BEGIN INFORMATION SHOWN
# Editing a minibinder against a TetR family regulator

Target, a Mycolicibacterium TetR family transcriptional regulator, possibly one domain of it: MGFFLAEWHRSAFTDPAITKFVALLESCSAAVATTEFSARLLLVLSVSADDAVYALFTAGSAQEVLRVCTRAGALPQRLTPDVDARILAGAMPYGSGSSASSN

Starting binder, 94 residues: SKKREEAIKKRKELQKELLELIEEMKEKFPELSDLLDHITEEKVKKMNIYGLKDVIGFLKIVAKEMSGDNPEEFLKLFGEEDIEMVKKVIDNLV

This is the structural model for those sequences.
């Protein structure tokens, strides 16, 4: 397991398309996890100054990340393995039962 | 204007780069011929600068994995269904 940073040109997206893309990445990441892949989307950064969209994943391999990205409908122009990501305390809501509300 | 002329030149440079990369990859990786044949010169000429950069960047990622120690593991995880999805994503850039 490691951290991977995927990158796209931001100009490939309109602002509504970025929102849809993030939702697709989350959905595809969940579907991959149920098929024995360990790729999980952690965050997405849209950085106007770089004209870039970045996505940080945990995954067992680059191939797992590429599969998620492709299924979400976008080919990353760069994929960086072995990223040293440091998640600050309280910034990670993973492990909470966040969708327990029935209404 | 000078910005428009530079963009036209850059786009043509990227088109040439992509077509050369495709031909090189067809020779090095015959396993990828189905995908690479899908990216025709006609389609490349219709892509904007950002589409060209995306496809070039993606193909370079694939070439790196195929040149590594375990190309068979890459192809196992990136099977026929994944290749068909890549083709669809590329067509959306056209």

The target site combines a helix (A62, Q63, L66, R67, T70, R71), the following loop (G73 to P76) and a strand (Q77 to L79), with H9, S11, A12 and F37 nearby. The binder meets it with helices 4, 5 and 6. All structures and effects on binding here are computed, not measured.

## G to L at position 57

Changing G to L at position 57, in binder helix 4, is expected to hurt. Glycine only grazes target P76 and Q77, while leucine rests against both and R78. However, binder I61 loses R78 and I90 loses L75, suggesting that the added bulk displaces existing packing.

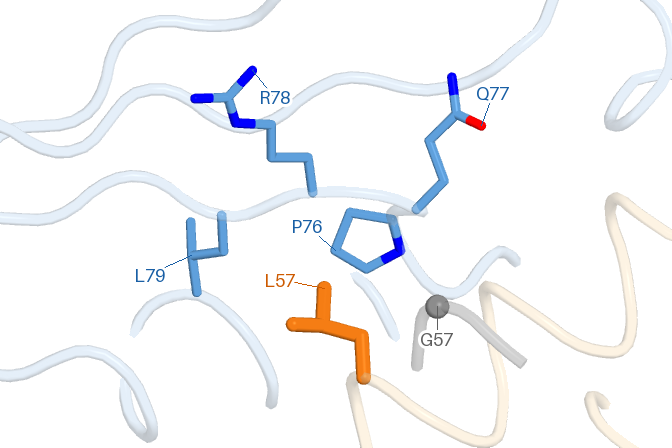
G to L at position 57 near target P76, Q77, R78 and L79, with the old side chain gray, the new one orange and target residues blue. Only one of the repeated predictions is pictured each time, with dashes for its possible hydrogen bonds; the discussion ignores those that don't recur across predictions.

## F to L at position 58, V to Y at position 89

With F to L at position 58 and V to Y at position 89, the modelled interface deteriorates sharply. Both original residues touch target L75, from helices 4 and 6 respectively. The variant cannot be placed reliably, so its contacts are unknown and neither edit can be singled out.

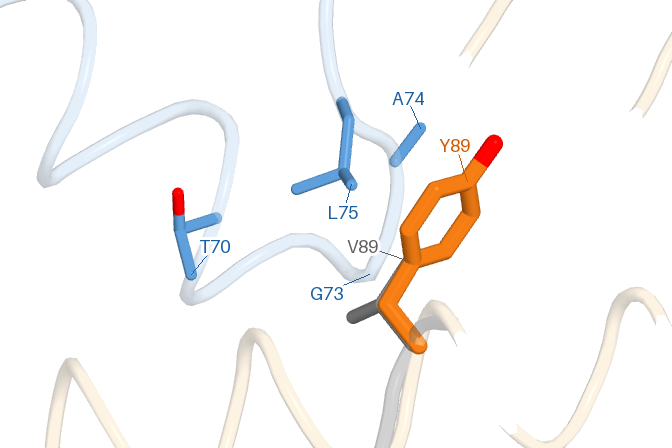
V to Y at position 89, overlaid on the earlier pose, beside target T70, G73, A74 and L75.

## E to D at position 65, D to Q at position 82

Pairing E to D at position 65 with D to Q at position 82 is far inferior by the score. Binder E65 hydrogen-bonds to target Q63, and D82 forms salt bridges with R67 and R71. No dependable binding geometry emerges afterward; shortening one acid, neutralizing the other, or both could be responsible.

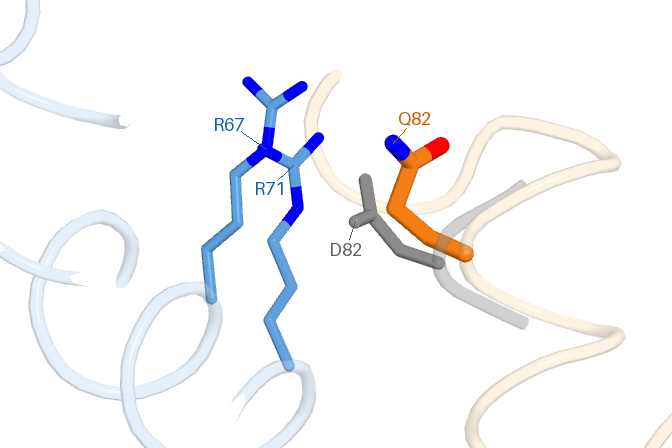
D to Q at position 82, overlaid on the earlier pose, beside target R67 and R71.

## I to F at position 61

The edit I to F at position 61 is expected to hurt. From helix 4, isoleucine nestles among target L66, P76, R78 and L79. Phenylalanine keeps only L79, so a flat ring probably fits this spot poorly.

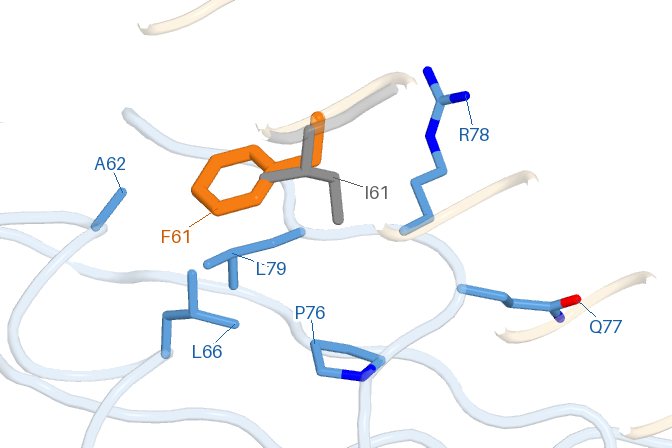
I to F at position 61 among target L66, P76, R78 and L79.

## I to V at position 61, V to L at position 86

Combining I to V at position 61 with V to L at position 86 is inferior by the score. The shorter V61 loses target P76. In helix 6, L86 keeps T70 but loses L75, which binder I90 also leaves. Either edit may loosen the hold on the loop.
END INFORMATION SHOWN
> REQUIRED WORK: The answer must be a single number: how many lines of the records contain the string "loses".

> OUTPUT OF THE TASK: 2